Source data.
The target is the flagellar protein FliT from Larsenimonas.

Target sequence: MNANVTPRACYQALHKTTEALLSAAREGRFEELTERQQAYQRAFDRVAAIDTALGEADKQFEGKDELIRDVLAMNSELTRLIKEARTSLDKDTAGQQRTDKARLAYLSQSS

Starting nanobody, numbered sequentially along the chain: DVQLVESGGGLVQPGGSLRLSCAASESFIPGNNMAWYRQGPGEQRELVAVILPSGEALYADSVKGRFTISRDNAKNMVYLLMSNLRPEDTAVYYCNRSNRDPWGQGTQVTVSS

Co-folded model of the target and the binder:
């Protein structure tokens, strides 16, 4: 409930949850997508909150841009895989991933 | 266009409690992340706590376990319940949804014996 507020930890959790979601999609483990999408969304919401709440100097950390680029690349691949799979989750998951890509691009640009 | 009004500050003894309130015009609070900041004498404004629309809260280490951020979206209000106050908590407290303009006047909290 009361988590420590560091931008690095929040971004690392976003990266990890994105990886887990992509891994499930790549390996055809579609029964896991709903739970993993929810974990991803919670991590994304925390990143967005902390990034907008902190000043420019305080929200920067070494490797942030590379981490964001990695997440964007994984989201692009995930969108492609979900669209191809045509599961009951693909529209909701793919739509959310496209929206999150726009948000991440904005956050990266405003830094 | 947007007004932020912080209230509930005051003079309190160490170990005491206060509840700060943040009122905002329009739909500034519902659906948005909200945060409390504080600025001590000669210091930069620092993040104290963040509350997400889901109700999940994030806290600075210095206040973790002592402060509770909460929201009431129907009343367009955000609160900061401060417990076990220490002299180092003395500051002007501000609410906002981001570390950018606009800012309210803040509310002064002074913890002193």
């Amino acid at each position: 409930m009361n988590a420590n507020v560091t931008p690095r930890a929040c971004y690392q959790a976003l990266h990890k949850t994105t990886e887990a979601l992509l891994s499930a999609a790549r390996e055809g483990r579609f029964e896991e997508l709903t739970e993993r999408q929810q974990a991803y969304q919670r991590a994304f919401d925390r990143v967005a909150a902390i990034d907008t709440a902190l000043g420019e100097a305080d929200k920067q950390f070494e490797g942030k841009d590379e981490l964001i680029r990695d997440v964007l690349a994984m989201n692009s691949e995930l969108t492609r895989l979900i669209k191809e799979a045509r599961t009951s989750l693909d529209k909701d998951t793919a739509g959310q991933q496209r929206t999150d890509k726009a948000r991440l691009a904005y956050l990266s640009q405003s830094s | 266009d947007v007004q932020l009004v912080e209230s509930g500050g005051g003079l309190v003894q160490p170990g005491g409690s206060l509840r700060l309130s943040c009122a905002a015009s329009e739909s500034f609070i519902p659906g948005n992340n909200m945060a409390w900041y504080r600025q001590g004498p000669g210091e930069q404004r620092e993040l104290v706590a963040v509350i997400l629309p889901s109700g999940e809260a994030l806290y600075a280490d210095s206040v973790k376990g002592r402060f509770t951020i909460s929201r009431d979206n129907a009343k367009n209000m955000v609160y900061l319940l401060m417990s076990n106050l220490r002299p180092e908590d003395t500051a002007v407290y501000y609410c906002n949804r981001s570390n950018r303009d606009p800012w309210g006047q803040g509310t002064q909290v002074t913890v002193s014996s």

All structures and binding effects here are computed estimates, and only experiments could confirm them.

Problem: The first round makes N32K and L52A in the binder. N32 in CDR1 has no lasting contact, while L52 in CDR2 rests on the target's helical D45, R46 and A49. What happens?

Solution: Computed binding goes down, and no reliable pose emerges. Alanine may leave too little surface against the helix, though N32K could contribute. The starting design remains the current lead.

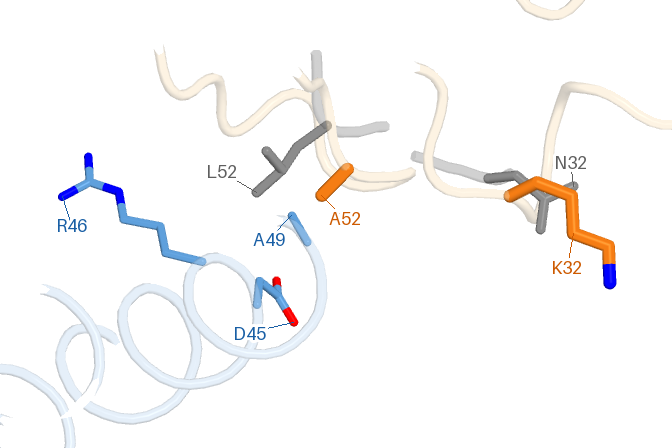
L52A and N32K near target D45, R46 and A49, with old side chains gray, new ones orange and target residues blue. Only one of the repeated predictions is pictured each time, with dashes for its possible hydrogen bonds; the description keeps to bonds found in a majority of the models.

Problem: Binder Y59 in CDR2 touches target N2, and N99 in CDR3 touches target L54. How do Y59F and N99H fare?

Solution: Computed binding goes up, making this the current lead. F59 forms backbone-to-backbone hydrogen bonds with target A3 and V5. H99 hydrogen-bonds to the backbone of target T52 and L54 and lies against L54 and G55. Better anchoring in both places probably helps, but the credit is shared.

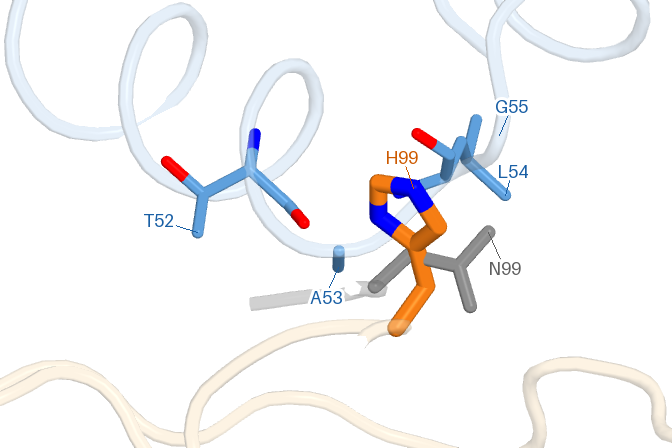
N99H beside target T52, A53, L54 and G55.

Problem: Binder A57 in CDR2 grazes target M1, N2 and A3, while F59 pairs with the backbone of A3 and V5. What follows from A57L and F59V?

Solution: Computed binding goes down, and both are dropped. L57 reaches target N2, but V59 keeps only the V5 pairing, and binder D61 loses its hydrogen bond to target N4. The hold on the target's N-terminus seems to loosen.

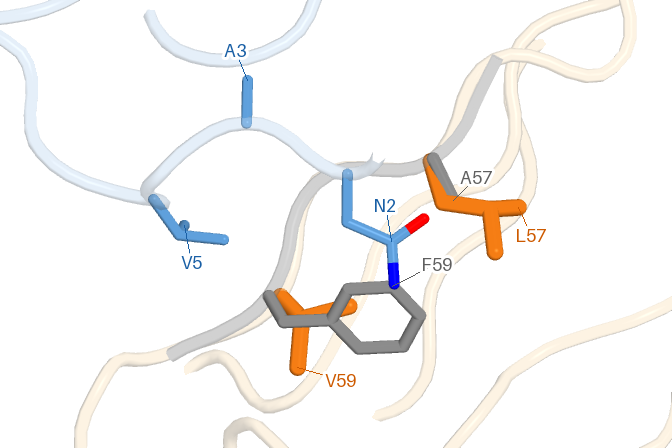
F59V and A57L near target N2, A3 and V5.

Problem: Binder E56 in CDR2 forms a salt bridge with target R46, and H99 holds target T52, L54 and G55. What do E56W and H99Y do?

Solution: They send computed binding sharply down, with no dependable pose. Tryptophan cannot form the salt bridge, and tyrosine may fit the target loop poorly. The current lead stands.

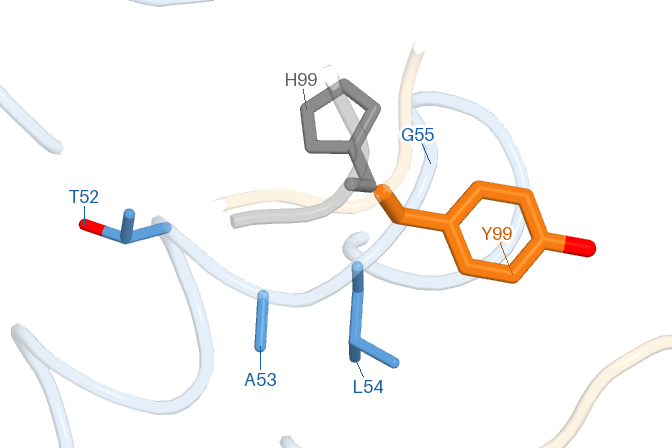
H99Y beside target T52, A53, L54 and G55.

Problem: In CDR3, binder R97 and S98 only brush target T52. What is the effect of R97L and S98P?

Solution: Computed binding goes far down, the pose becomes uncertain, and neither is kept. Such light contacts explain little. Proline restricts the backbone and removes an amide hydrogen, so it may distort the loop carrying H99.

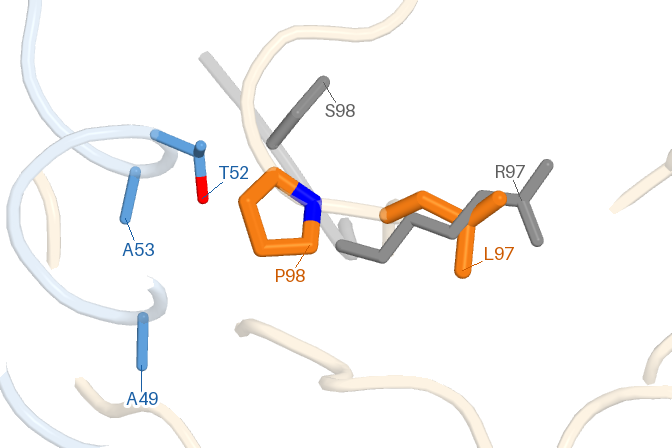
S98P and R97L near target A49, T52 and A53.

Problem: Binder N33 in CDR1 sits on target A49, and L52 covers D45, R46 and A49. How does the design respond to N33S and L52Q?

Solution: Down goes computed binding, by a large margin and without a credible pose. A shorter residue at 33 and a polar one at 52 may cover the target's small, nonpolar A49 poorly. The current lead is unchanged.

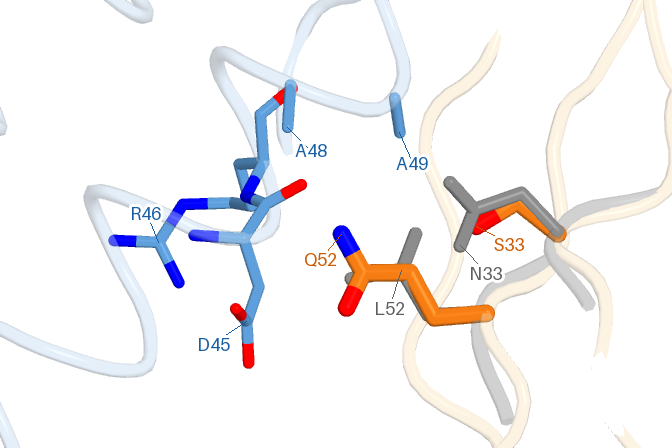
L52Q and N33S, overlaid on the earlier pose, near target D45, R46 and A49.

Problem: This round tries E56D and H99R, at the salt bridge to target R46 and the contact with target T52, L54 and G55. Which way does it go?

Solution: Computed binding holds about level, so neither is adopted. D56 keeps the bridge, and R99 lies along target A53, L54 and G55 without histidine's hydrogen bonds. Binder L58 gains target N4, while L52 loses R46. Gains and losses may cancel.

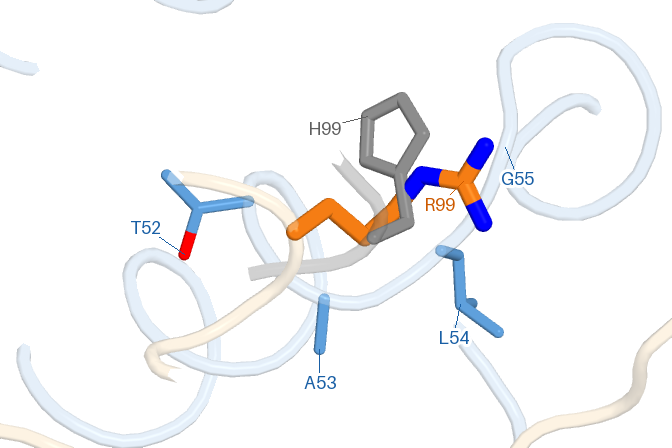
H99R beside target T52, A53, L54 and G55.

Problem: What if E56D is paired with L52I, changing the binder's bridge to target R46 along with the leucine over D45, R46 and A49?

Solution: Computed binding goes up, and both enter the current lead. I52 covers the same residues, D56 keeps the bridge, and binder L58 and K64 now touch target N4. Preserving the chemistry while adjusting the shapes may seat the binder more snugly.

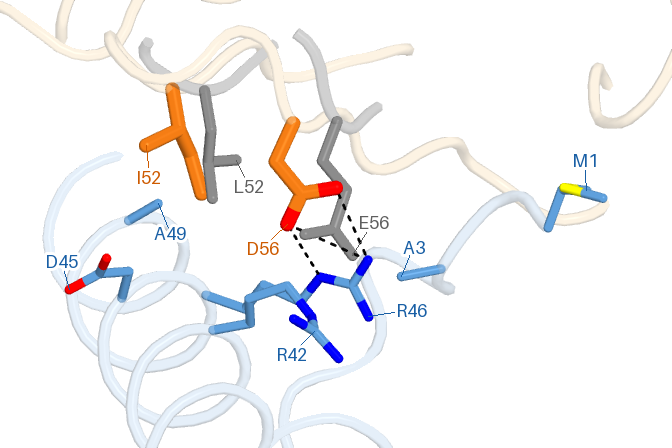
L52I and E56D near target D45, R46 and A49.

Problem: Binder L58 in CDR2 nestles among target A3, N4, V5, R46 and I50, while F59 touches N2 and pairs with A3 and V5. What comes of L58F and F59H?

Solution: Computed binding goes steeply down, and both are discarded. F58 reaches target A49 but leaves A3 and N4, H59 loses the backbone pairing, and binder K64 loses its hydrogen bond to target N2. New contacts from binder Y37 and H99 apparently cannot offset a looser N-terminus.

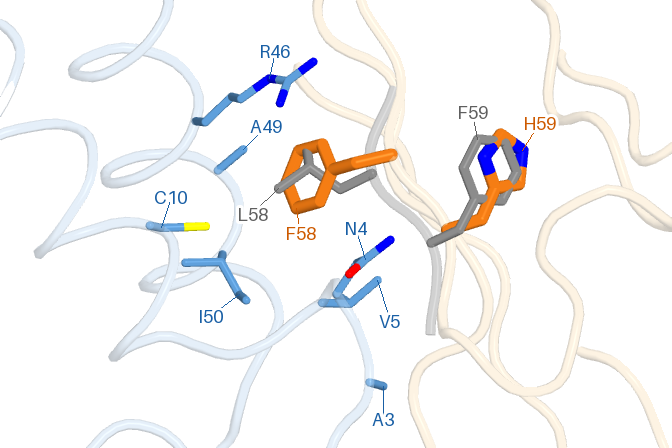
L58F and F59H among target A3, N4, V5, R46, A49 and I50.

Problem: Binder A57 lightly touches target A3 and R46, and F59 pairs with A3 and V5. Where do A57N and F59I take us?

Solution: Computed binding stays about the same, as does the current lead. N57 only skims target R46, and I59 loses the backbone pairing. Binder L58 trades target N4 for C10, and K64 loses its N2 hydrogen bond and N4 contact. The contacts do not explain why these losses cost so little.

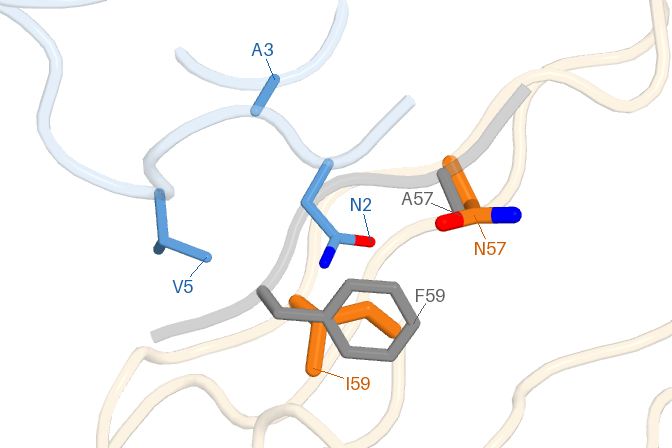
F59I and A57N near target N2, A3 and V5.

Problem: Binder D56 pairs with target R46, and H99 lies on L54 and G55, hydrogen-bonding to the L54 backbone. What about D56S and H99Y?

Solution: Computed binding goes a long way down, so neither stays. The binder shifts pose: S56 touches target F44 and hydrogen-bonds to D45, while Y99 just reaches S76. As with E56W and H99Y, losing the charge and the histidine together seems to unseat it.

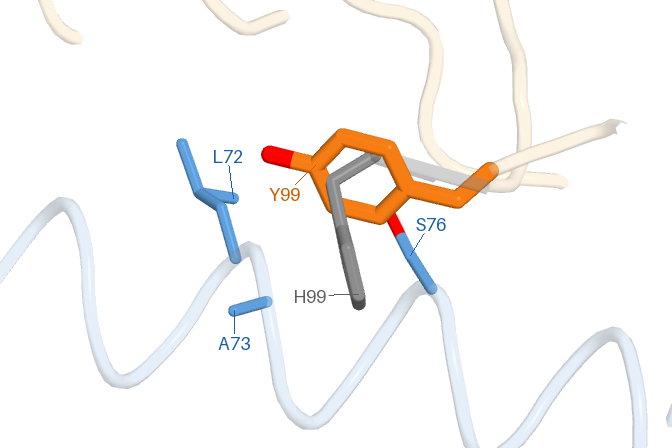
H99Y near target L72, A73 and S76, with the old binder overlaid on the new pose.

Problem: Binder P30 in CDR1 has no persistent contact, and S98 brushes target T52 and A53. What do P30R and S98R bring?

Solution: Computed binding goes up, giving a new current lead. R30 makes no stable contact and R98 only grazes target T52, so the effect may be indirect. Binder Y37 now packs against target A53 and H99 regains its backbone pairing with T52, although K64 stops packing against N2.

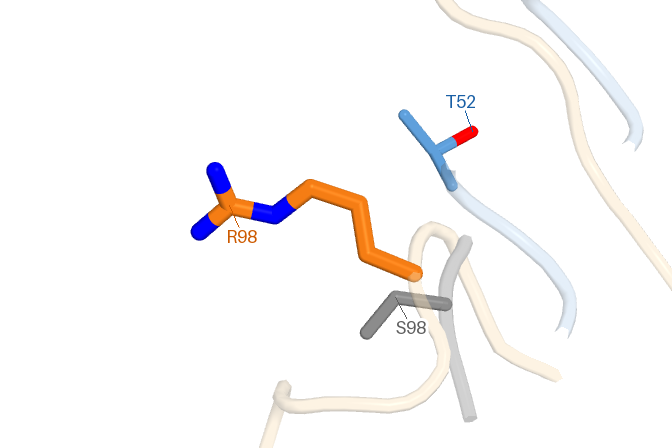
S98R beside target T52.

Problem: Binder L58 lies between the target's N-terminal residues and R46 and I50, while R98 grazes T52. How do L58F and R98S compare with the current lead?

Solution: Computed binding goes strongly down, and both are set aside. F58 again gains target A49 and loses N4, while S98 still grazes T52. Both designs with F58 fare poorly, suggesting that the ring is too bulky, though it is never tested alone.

What the task requires.
The copy should hold exactly the lines above from the one with "F59I and A57N near target N2, A3 and V5." through the one with "Problem: Binder P30", both ends counted, and no pictures at all.

Response for this exercise.
F59I and A57N near target N2, A3 and V5.

Problem: Binder D56 pairs with target R46, and H99 lies on L54 and G55, hydrogen-bonding to the L54 backbone. What about D56S and H99Y?

Solution: Computed binding goes a long way down, so neither stays. The binder shifts pose: S56 touches target F44 and hydrogen-bonds to D45, while Y99 just reaches S76. As with E56W and H99Y, losing the charge and the histidine together seems to unseat it.

H99Y near target L72, A73 and S76, with the old binder overlaid on the new pose.

Problem: Binder P30 in CDR1 has no persistent contact, and S98 brushes target T52 and A53. What do P30R and S98R bring?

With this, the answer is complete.